What to check in container environments

Container teams should start with the host kernel, not the container image. Updating packages inside a container will not fix a vulnerable kernel on the node.

Administrators should patch Kubernetes worker nodes, managed node pools, self-hosted runners, and any Linux host that runs containers. Nodes that process untrusted builds or third-party workloads need urgent attention.

Where patching needs staged rollout, teams should restrict untrusted jobs, reduce shared-host exposure, and apply vendor-approved mitigations before returning those nodes to normal service.

Why this flaw drew so much attention

Copy Fail is drawing comparisons to older Linux privilege escalation bugs because it affects a deep kernel path and can work reliably across many distributions.

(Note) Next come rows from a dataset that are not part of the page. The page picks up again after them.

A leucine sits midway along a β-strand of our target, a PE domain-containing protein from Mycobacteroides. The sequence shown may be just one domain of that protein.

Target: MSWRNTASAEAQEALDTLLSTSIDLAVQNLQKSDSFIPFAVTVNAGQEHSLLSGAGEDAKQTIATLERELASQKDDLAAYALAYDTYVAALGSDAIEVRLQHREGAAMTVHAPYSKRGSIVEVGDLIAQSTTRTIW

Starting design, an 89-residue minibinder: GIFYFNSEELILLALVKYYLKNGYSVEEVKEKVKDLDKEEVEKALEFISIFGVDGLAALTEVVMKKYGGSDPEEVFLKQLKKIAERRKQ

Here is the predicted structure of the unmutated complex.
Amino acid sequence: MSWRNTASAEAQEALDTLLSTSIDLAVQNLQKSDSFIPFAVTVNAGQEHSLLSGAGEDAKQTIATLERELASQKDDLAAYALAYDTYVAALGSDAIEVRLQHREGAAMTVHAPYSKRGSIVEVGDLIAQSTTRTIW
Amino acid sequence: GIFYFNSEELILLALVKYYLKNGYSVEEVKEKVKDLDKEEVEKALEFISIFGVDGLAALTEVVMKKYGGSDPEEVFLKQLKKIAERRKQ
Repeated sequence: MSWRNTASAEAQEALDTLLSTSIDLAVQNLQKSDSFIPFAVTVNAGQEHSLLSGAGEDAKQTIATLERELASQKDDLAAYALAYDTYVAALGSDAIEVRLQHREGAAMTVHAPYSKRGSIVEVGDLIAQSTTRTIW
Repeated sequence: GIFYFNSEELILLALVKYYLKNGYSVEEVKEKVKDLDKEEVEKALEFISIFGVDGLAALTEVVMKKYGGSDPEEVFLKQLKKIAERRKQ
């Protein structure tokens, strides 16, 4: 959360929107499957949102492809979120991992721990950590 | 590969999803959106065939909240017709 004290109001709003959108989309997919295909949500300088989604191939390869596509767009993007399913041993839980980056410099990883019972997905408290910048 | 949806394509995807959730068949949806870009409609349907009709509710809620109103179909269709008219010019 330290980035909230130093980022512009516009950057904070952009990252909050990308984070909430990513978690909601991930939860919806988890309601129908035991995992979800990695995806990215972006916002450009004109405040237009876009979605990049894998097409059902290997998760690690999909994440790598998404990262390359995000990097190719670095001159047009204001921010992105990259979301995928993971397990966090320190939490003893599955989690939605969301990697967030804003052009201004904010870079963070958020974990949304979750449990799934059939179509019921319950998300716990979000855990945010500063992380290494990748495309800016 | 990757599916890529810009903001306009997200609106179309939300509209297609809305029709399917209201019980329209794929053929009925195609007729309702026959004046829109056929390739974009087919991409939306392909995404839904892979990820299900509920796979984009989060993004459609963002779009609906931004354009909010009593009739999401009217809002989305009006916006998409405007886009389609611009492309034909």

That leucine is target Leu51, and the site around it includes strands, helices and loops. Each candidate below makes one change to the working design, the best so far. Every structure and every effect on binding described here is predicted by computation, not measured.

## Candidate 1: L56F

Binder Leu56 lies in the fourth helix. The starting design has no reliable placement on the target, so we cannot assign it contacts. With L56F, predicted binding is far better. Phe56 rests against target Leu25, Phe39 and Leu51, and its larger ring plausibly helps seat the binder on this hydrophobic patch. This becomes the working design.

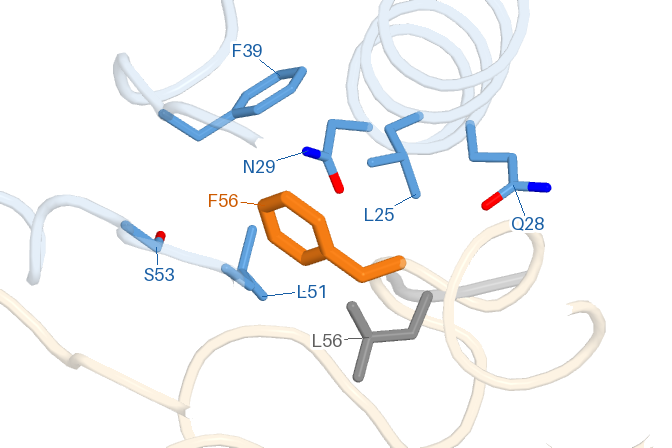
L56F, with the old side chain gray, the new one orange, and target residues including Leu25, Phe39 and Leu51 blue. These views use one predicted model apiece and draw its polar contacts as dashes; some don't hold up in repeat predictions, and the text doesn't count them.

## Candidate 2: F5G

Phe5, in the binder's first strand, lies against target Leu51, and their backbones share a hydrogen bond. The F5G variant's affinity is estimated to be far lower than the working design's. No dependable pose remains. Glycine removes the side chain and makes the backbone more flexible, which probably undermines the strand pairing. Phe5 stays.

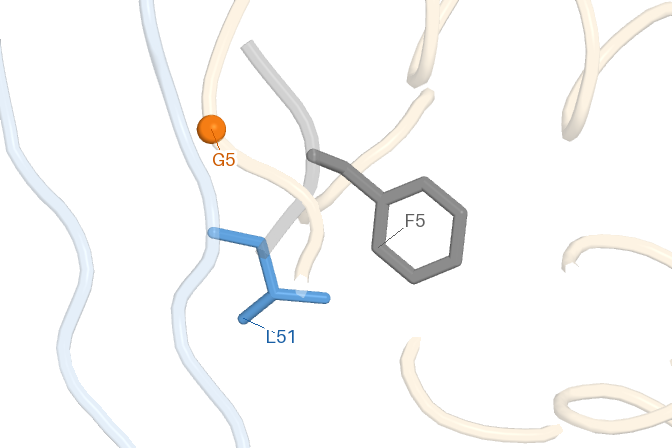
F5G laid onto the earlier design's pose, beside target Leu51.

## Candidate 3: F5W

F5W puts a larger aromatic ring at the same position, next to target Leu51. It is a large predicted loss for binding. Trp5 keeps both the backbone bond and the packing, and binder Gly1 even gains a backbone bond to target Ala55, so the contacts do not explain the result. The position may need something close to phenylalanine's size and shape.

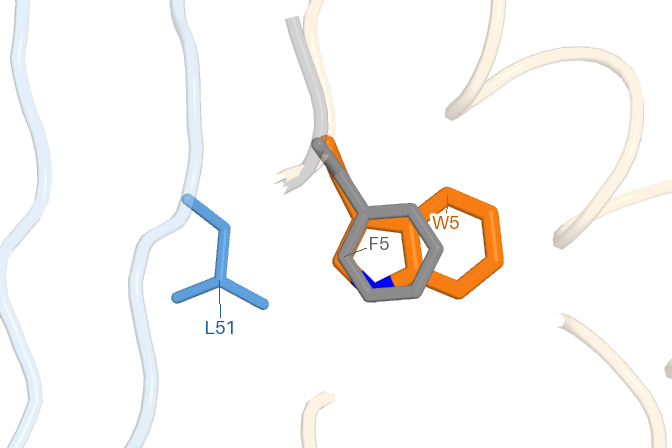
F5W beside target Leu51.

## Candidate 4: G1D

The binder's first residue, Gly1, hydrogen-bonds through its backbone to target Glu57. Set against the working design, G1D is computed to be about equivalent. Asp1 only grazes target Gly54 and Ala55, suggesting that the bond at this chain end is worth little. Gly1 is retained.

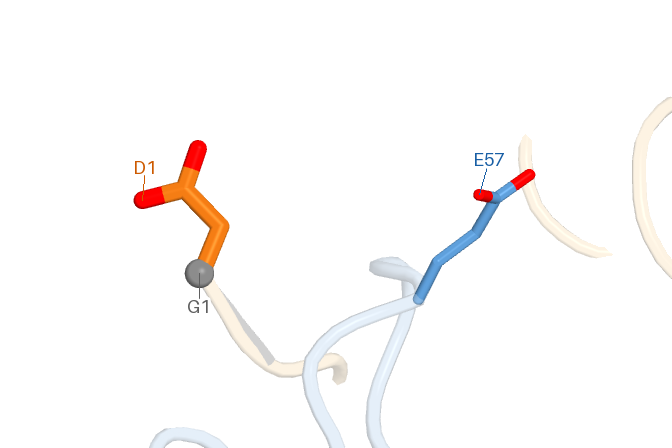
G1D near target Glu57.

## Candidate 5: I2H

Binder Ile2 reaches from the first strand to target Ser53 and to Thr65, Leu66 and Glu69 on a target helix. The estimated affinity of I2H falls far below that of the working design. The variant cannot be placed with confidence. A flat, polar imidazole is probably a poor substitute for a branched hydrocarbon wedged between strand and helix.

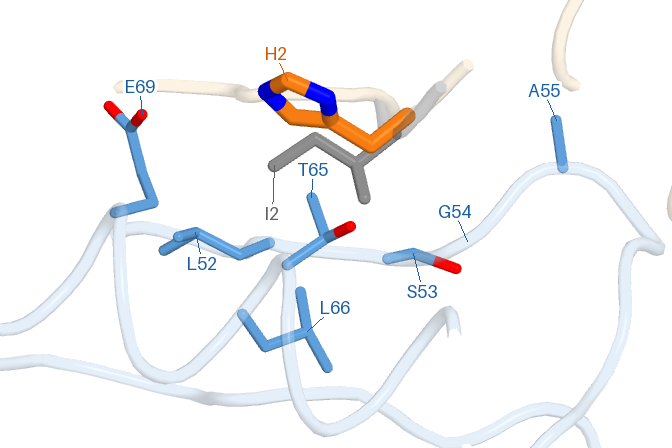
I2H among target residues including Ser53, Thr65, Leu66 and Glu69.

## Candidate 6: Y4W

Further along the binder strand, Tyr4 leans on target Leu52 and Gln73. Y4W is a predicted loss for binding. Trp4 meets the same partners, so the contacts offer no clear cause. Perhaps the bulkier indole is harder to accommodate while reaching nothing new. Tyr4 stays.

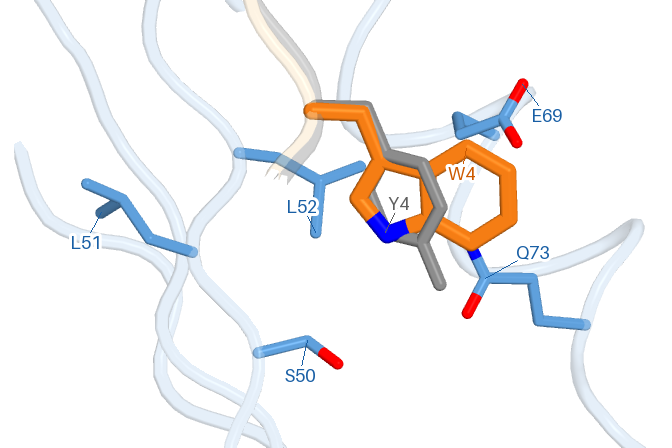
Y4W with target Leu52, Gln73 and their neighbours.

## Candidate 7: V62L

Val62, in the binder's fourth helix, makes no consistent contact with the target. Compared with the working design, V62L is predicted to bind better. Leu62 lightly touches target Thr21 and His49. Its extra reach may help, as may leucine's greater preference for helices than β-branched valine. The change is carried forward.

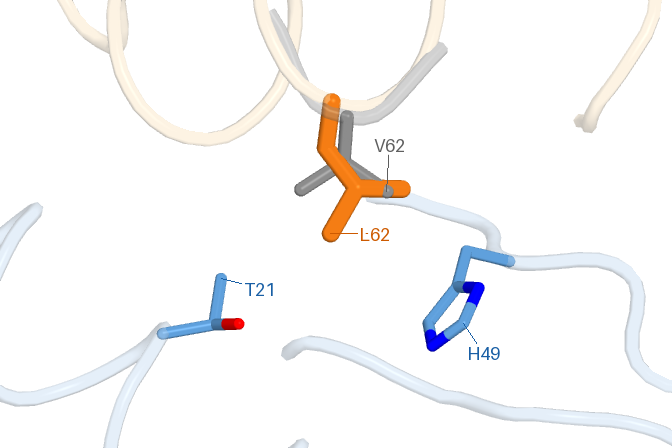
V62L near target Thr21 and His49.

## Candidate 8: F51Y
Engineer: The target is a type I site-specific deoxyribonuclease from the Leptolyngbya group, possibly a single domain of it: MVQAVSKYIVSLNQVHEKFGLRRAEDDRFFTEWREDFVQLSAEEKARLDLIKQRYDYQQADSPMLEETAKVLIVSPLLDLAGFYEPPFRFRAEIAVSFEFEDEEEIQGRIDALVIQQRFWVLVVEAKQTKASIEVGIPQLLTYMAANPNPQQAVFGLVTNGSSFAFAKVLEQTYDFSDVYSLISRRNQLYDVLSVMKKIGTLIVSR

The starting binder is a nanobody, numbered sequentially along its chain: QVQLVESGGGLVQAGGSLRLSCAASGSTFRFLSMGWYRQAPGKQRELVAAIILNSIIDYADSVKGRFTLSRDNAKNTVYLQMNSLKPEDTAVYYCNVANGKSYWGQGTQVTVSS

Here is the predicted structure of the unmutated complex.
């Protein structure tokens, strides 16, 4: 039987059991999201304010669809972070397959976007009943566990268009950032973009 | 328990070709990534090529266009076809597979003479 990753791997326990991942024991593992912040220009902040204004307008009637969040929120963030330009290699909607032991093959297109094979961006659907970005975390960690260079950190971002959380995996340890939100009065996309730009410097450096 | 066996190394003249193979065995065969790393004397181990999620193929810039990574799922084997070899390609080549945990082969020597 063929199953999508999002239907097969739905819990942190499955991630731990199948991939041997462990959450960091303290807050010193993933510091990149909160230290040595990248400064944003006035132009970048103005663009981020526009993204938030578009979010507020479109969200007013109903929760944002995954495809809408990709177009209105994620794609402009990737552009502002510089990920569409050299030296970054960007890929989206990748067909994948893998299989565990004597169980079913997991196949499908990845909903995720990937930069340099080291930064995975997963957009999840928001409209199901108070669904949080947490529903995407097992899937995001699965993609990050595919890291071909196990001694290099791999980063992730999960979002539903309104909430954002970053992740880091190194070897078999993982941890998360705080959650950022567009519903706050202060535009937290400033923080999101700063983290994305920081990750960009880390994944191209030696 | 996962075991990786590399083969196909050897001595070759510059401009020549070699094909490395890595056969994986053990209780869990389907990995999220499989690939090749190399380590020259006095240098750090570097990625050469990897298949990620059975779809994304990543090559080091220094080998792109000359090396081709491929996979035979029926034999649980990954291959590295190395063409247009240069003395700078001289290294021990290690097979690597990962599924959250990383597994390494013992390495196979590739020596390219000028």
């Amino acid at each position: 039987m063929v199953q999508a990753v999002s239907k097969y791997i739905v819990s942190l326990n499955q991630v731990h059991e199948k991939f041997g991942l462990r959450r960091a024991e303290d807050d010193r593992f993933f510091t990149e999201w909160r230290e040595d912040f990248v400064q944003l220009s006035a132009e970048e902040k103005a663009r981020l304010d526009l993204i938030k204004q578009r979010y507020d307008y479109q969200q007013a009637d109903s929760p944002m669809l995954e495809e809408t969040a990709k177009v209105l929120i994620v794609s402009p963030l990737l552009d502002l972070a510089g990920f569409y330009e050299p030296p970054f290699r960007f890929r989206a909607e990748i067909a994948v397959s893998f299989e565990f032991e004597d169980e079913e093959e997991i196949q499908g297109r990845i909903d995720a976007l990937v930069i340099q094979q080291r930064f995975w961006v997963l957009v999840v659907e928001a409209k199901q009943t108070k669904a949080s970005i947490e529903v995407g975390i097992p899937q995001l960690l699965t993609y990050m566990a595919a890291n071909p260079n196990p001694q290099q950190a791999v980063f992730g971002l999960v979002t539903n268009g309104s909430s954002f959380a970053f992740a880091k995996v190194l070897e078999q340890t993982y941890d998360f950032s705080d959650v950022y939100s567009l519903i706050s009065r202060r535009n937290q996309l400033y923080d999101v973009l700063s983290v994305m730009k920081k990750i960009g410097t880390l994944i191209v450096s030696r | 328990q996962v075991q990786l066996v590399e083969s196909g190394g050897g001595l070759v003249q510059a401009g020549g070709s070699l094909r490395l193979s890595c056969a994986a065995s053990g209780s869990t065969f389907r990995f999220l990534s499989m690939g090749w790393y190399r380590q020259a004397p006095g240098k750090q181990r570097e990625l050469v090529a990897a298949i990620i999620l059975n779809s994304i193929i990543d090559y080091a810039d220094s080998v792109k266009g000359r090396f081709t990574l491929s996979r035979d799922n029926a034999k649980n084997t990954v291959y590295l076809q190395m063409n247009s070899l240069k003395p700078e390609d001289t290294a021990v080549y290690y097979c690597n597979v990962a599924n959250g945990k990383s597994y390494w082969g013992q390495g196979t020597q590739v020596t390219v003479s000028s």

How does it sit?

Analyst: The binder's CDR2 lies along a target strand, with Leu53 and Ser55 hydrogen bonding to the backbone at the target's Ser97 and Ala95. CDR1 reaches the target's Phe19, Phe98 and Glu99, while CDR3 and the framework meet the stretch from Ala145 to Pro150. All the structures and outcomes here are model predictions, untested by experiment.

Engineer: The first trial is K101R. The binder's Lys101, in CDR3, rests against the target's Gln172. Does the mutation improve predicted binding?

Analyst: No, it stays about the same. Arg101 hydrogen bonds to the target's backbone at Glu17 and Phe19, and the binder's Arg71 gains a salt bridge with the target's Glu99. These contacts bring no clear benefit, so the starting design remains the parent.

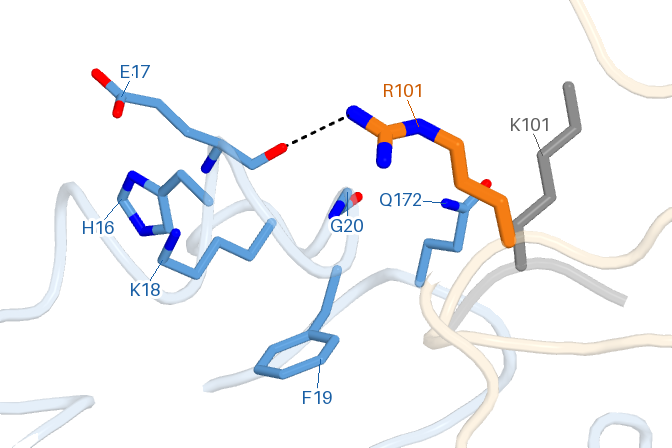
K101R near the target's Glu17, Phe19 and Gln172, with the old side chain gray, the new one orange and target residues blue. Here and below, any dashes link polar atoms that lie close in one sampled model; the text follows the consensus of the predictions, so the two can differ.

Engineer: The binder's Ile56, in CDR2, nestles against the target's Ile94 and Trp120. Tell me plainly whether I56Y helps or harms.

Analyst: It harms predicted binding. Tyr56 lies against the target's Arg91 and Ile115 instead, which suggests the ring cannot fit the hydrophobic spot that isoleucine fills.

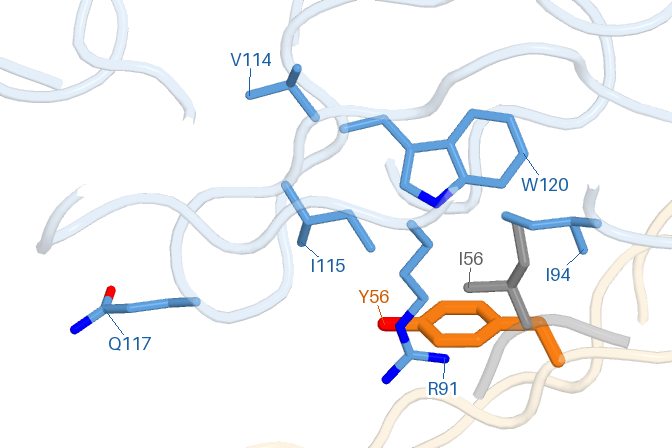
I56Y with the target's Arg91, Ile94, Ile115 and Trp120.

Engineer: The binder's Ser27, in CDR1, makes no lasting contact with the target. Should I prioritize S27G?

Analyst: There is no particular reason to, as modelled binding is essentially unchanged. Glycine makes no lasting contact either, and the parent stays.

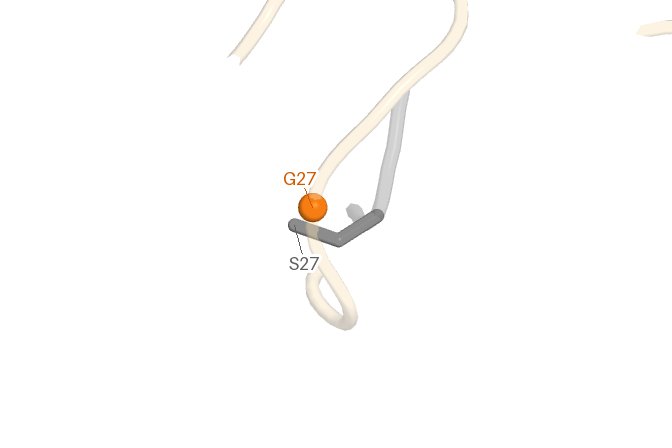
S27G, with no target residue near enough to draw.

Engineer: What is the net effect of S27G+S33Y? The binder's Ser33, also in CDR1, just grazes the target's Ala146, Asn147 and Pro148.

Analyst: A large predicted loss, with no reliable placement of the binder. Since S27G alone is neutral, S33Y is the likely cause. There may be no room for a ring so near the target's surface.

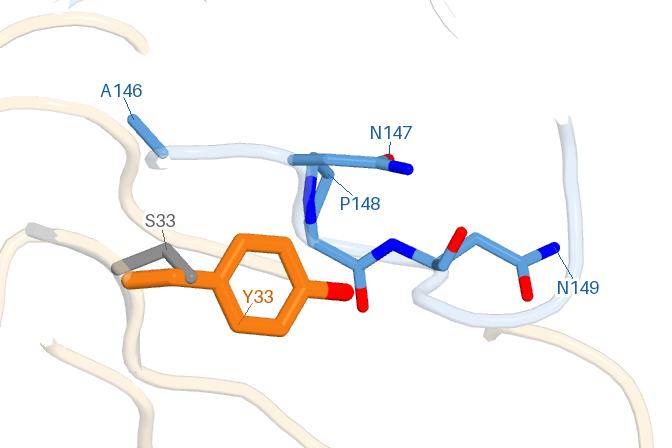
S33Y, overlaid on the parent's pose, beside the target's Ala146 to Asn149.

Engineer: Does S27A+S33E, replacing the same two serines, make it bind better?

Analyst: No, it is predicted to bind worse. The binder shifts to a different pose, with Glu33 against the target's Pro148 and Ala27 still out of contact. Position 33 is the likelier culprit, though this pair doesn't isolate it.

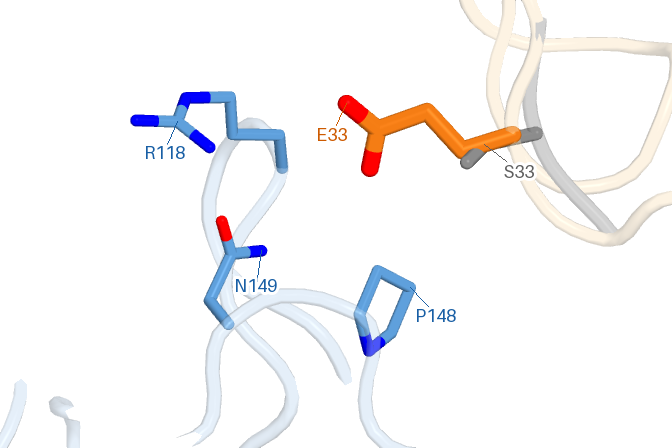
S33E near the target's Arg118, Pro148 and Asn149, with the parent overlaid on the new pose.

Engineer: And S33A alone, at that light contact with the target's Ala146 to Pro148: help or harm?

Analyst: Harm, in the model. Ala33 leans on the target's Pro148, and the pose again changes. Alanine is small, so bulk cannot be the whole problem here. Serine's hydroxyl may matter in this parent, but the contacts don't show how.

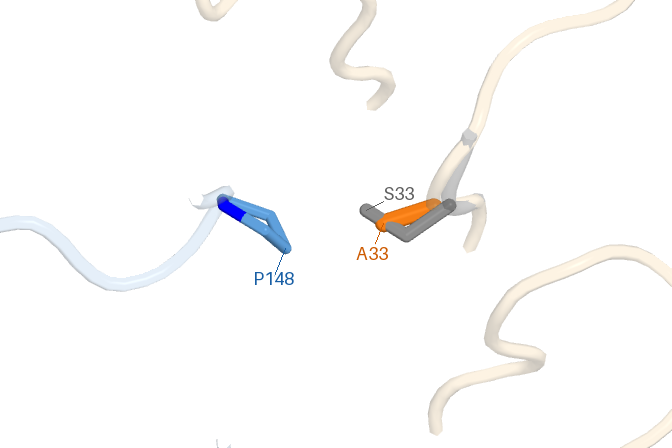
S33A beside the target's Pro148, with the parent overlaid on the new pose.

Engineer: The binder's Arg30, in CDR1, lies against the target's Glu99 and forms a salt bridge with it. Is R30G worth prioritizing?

The public proof-of-concept is short, and researchers reported that it does not rely on a race condition. That makes exploitation easier than many older kernel privilege escalation techniques.

The flaw also shows how a small logic error can create a large security impact years later. The vulnerable behavior traces back to a 2017 optimization, but the consequences became clear only after researchers examined how AF_ALG, splice(), and page-cache memory interact.

  • Patch all externally managed and internally managed Linux systems.
  • Confirm the running kernel version after reboot with uname -r.
  • Disable algif_aead only through vendor-supported guidance if patching must wait.
  • Review CI jobs that ran untrusted pull requests or third-party code.
  • Check Kubernetes nodes for unexpected privileged activity.
  • Rotate credentials if suspicious local privilege escalation activity appears.
  • Document systems that cannot be patched and remove them from exposed workloads.

What this means for Linux security

Copy Fail does not let a remote attacker break into a Linux server by itself. The attacker first needs a way to run code locally.

Once that foothold exists, the flaw can turn a low-privilege account into root access. That makes it valuable for attackers who already breached a web app, stole SSH credentials, compromised a container, or landed code inside a build pipeline.

For defenders, the priority is clear: patch kernels, protect shared workloads, reduce local execution paths, and treat container hosts and CI runners as high-risk assets until updates are complete.

FAQ

Why are containers affected?

Containers share the host kernel. If the host kernel is vulnerable, code running in a container may be able to attack shared kernel state.

Is Copy Fail remotely exploitable?

No. The flaw requires local code execution first. However, attackers can chain it after initial access through SSH, a compromised app, a malicious CI job, or a container foothold.

Can Copy Fail give attackers root access?

Yes. A local unprivileged attacker can exploit the flaw to gain root access on vulnerable systems.

What is Copy Fail?

Copy Fail is the name for CVE-2026-31431, a Linux kernel local privilege escalation flaw in the algif_aead component of the AF_ALG crypto API.